Regulatory holidays all WACC'd out?

How can national regulatory authorities (NRAs) promote investment in next generation access networks (NGAs) ?  It’s a common question, to which some would reply that “not interfering” would be an appropriate answer.  In other words, let those who are willing to risk investment in these uncertain times exploit their investment unregulated by NRAs – let them have a “regulatory holiday” (see, for example, the explanation from our friends at Ofcomwatch).

In previous blogs we have suggested that we think regulatory holidays are a bad idea.  We cannot see that regulation and investment are mutually incompatible.  We believe that it is highly likely that investment in NGAs will introduce new economic bottlenecks.
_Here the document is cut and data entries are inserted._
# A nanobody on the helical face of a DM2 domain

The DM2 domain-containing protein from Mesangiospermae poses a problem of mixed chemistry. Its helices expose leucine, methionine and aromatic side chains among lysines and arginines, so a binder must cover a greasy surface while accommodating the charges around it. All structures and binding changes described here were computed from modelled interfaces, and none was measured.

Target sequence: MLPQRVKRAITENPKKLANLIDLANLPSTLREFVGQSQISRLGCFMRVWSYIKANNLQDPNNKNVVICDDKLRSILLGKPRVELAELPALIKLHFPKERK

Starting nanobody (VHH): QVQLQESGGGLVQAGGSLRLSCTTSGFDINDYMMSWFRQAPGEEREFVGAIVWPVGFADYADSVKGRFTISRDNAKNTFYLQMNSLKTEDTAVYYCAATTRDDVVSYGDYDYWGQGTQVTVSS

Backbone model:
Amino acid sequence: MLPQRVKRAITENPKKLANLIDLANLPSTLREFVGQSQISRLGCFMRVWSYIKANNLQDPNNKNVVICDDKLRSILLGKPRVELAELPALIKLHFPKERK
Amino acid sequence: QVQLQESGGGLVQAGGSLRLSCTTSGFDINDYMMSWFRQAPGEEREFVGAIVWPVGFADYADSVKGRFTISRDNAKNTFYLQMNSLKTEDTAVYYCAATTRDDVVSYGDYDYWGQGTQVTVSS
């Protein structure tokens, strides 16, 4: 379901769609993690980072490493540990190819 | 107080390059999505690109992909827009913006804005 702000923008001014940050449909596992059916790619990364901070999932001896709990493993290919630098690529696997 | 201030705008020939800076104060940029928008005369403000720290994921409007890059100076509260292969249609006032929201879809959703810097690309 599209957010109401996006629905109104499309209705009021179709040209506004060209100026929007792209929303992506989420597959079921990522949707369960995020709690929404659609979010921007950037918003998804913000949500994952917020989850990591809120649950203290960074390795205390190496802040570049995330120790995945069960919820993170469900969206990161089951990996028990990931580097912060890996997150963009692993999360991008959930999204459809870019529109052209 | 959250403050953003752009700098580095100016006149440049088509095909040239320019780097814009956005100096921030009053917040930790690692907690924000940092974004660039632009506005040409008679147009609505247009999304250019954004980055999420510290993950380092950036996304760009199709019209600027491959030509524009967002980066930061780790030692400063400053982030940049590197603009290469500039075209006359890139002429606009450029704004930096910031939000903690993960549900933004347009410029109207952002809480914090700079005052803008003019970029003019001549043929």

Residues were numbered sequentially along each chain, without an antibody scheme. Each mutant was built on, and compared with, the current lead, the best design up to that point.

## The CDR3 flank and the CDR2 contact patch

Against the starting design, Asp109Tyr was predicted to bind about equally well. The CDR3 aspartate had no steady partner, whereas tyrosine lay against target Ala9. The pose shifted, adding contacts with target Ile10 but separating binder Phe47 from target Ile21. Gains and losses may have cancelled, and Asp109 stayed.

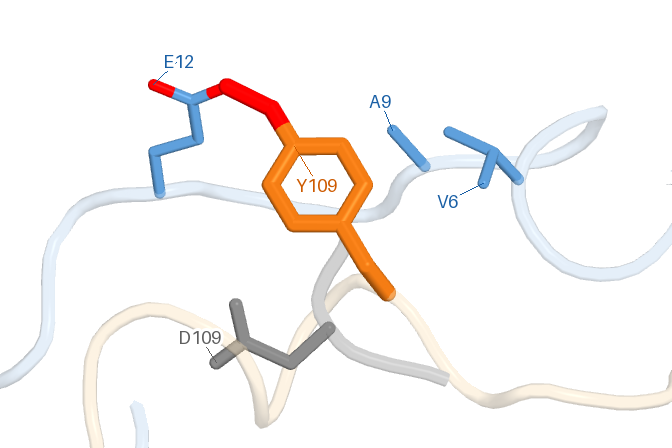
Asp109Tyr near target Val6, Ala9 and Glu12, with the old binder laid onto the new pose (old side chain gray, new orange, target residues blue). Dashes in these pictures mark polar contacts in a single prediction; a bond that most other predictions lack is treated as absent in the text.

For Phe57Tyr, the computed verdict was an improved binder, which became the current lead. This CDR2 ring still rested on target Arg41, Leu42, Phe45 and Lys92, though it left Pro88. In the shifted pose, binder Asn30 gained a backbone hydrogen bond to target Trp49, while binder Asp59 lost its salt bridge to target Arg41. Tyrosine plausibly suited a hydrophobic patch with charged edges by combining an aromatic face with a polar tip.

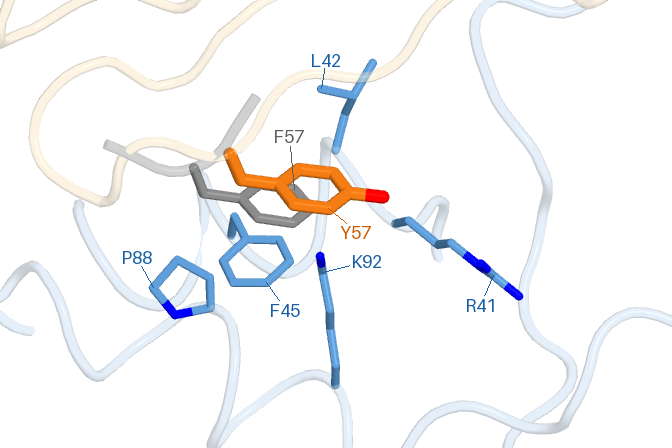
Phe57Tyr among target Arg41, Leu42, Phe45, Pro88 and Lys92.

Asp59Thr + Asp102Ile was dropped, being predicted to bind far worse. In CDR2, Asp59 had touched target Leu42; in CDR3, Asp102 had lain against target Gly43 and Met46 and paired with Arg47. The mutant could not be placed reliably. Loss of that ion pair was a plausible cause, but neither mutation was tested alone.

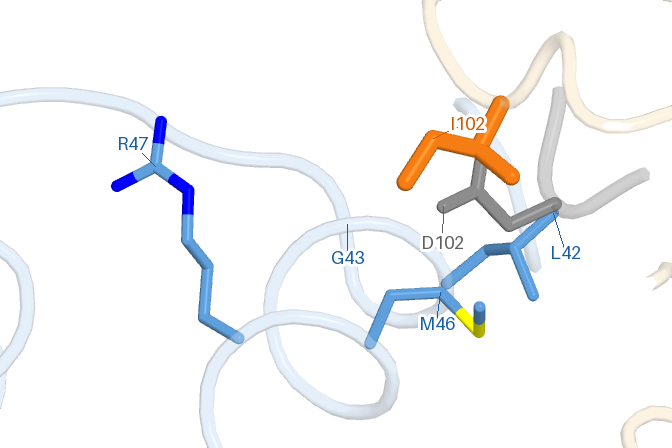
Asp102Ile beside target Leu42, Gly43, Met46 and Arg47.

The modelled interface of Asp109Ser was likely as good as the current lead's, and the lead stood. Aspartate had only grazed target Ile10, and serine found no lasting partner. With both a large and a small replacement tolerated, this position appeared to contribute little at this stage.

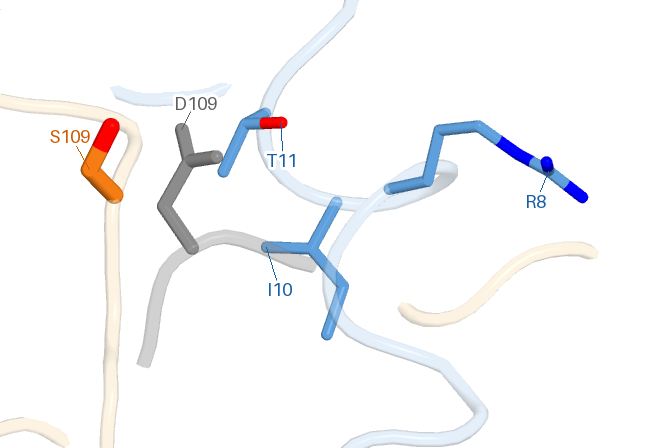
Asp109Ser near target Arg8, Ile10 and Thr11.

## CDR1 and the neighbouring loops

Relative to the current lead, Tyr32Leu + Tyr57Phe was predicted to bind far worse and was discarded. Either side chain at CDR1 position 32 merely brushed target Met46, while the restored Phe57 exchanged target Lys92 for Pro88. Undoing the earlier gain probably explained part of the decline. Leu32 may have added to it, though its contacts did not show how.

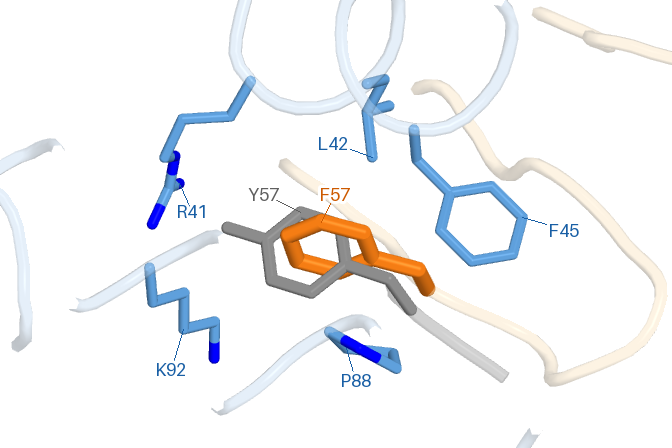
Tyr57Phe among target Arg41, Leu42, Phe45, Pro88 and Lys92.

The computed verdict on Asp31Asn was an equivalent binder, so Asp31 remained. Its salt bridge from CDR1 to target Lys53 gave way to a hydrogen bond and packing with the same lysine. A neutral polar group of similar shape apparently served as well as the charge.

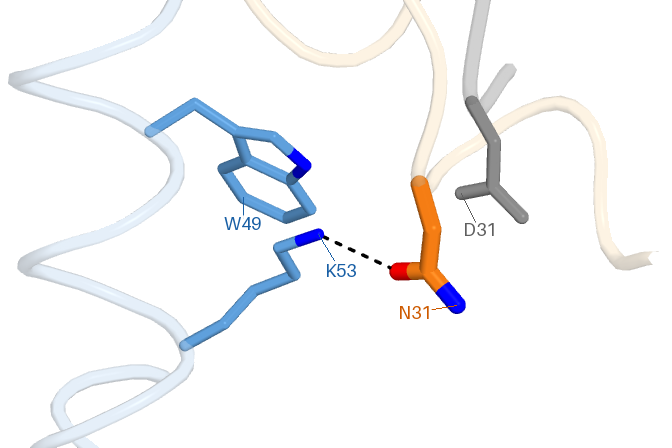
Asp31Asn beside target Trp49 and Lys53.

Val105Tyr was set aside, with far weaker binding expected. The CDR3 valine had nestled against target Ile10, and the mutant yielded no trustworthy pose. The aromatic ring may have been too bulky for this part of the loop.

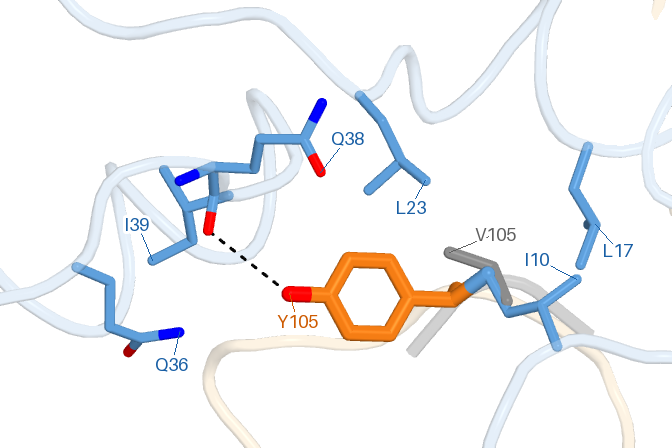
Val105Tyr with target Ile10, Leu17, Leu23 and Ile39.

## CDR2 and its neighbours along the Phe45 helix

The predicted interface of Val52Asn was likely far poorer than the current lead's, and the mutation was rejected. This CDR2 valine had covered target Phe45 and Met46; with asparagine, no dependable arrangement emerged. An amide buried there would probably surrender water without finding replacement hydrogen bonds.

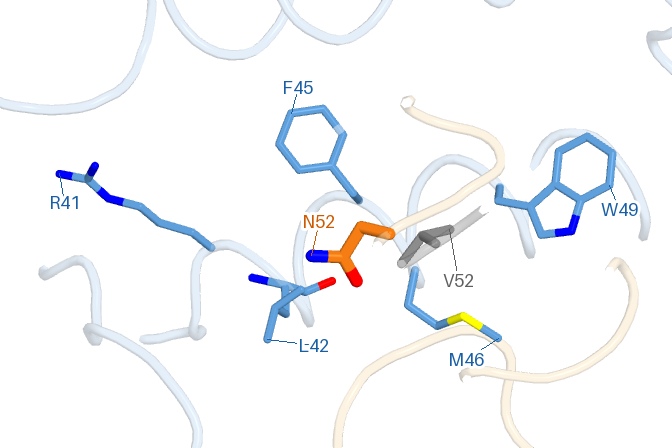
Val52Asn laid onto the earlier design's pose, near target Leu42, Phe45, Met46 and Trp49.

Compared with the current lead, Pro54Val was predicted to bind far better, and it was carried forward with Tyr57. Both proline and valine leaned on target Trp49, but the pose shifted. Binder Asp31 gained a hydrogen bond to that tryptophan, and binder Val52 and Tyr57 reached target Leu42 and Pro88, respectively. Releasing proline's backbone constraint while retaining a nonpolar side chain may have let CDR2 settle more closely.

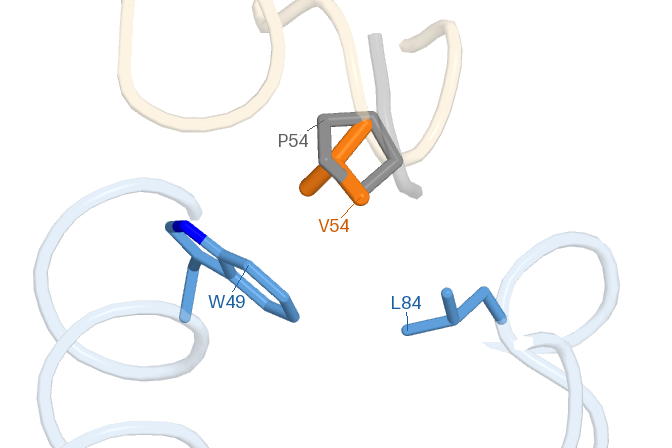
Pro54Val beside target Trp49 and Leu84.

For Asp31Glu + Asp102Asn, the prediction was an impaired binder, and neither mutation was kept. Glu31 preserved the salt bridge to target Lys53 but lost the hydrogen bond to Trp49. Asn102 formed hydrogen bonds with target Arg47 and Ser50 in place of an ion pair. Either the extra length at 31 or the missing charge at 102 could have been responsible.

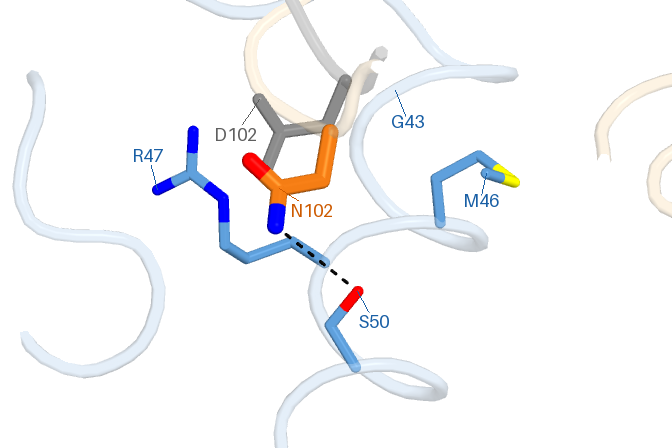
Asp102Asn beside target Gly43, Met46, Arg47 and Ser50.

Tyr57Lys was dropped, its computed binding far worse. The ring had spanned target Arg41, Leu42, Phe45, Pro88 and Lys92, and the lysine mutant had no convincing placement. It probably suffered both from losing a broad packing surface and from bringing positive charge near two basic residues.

Where an NGA is deployed, no effective and sustainable infrastructure competition will be possible in the short or medium term.  NRAs will therefore find that there will be at least some form of dominance in wholesale access to super-fast broadband.  The remedy for the dominance will be the requirement to provide access at a cost-orientated price, with an allowable regulated mark-up, the old favourite Weighted Average Cost of Capital.

We consider that those who protest that investment is impossible in super-fast broadband should explain to simple regulatory lawyers such as ourselves what is wrong with the old model of wholesale access at cost + WACC?  Doesn’t WACC include an assessment of risk? (See, for example, Ofcom’s statement on its approach to risk in the assessment of the cost of capital).